Sweden uses Denmark’s wind energy to pump water up a hill and then captures it in hydro turbines on the way back down again. It is a terribly inefficient way to produce electricity. But that’s okay because Sweden earns cap and trade credits for taking Danish power— thus allowing it to export more North Sea crude oil and stay onside with the convoluted rules by which the Europeans delude themselves with green righteousness.
Portugal has experimented with arrays of massive flywheels—like those at Ameliasburgh museum—with little success. Others have tried compressed air.
Billions are being spent on battery technology, though some believe another element on the periodic table will need to be discovered before this form of electricity storage technology can play a meaningful role in the supply of utility-scale electricity.
Last week the U.S. government quietly announced it had invested three-quarters of a billion dollars in a company that is working to store energy in molten salt using a vast array of mirrors at a desert solar installation in California. The Obama administration didn’t trumpet the technology investment; rather, it pointed to potential jobs that could be created. If it works.

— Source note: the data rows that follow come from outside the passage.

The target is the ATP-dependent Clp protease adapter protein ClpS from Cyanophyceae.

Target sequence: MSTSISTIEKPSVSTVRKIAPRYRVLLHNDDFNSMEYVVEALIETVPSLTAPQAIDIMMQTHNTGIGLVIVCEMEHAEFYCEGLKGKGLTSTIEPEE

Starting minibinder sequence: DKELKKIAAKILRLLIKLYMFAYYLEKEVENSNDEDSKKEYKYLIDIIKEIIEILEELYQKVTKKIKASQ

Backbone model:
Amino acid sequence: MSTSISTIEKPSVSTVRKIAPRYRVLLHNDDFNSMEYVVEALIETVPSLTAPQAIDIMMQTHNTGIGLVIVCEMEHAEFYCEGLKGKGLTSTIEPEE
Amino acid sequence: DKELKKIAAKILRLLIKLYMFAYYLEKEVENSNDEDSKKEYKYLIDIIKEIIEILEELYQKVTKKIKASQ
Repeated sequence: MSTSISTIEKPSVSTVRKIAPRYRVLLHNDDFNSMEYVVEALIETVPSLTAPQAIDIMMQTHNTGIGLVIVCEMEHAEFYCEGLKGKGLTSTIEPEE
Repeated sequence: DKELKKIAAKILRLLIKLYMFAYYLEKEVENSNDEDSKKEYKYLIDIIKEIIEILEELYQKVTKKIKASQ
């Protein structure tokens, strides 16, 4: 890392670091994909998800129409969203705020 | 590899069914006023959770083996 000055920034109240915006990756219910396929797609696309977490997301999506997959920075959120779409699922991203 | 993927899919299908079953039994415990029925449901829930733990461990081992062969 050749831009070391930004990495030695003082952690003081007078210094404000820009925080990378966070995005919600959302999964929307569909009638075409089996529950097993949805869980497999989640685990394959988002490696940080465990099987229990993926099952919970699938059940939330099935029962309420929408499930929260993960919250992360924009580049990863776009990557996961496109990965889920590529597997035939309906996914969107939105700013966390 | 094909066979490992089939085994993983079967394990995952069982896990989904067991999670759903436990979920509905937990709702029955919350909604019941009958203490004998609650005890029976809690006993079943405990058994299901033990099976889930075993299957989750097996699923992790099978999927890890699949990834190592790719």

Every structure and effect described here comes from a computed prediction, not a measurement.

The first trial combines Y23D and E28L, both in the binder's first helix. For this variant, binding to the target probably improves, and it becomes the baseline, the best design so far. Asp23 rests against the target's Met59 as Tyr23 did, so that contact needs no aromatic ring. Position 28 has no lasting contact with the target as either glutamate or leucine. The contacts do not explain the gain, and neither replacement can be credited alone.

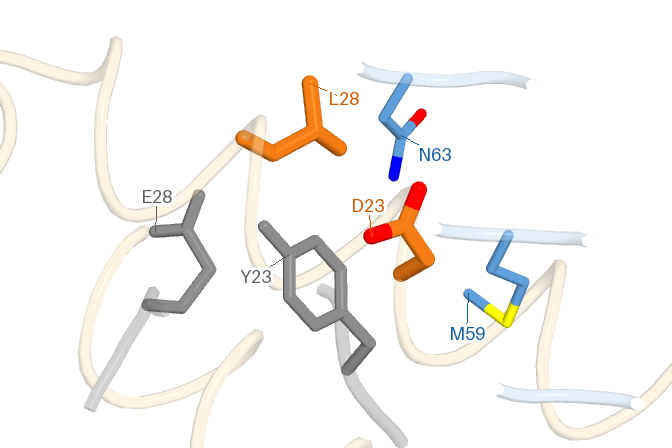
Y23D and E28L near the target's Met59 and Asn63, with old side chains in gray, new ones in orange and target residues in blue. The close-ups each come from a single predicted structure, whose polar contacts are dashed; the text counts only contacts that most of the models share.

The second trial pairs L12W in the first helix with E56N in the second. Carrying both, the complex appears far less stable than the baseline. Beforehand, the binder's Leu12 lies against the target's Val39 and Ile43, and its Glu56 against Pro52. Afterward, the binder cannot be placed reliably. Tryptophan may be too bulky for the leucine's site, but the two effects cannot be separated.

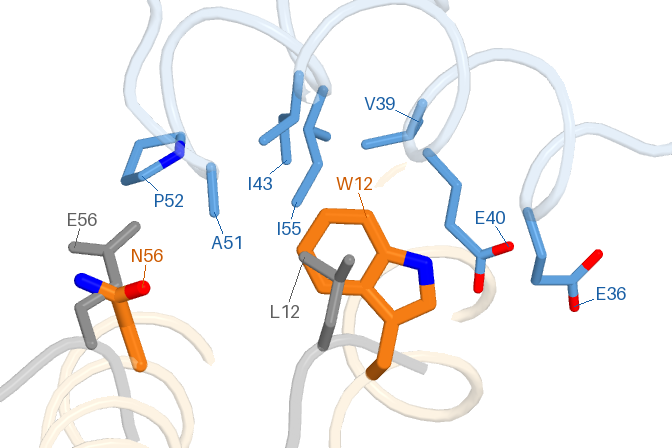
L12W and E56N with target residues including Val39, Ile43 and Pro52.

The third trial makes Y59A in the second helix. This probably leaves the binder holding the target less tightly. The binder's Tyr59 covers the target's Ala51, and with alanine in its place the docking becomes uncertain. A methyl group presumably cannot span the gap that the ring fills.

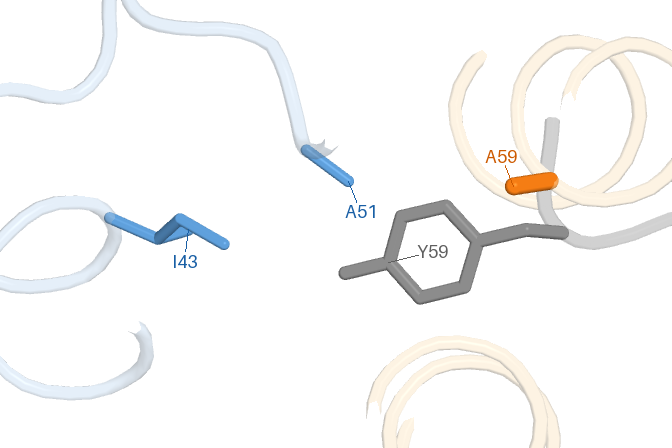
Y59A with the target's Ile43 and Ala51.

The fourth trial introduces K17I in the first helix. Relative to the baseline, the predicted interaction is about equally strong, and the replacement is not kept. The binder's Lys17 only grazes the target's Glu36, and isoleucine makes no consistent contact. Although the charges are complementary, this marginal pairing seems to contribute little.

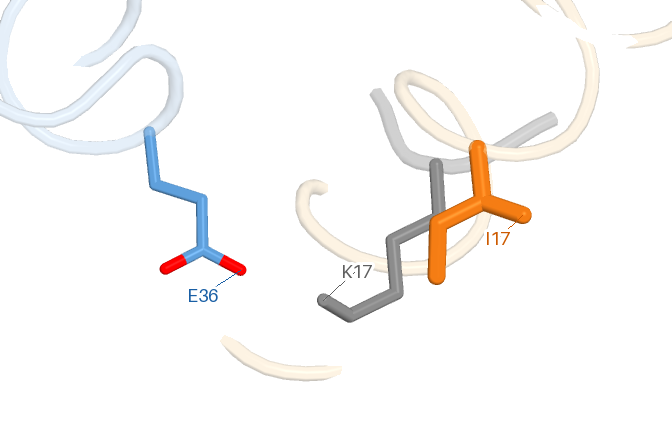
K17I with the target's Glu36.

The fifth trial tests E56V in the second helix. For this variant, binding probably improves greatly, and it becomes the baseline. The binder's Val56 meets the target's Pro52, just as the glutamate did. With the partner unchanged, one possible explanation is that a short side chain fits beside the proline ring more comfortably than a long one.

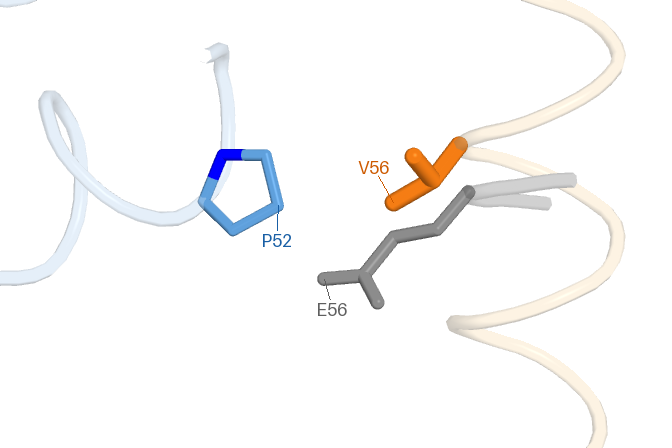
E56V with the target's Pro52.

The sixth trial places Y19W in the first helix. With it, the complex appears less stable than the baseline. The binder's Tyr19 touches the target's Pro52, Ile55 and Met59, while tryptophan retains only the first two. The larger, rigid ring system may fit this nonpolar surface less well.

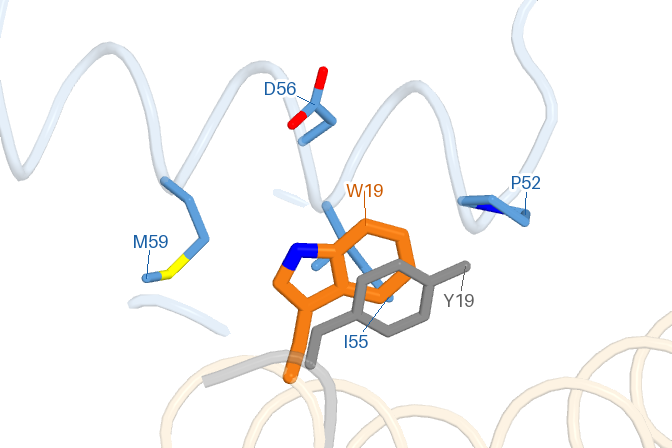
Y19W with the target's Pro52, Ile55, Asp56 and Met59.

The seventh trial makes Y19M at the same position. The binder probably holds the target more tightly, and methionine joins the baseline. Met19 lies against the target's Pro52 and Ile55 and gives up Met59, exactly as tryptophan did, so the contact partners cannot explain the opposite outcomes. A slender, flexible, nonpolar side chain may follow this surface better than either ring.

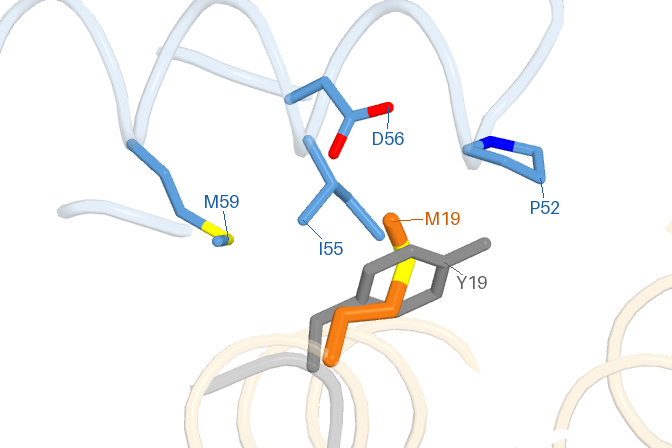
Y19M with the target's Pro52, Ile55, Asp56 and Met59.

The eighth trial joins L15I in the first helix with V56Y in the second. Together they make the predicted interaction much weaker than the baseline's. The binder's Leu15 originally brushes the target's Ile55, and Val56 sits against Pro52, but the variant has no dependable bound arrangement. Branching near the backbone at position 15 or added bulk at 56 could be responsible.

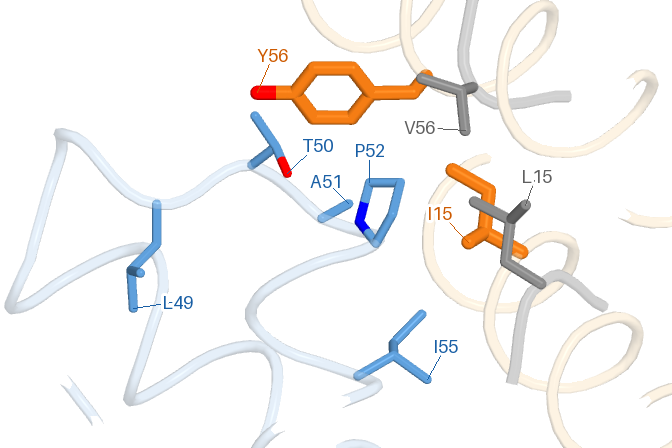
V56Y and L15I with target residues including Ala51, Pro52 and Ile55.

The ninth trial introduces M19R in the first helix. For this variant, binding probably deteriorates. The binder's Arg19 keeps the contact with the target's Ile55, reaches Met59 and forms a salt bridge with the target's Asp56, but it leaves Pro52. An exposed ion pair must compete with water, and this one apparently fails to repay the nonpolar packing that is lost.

Obama is already under fire for losing half a billion dollars of public funds on a now-bankrupt solar panel manufacturer. His officials hope doubling down might redeem his record on the energy file. It is a risky bet.
In the meantime, places like the U.K. and Ontario must find new and creative ways to dump their intermittent energy—energy they paid a very high price to generate. In the U.K. the grid operator pays wind and solar generators to disconnect from the grid. In Ontario we spent more than $35 million last year paying neighbouring states and provinces to take our surplus electricity off our hands.
It is nutty. Yet it will get worse.
Even the most fervent believer in wind and solar energy must acknowledge that we’ve got this business the wrong way around.
Before we erect one more industrial wind turbine on someone’s landscape, or another farm field is covered with solar panels, let us first sort out how we might harness this energy and store it. Otherwise we are just paying people to make it and paying other people to take it off our hands. It’s a bad, bad business.
Let’s first figure out what we might do with the car before we continue to chase it down the road.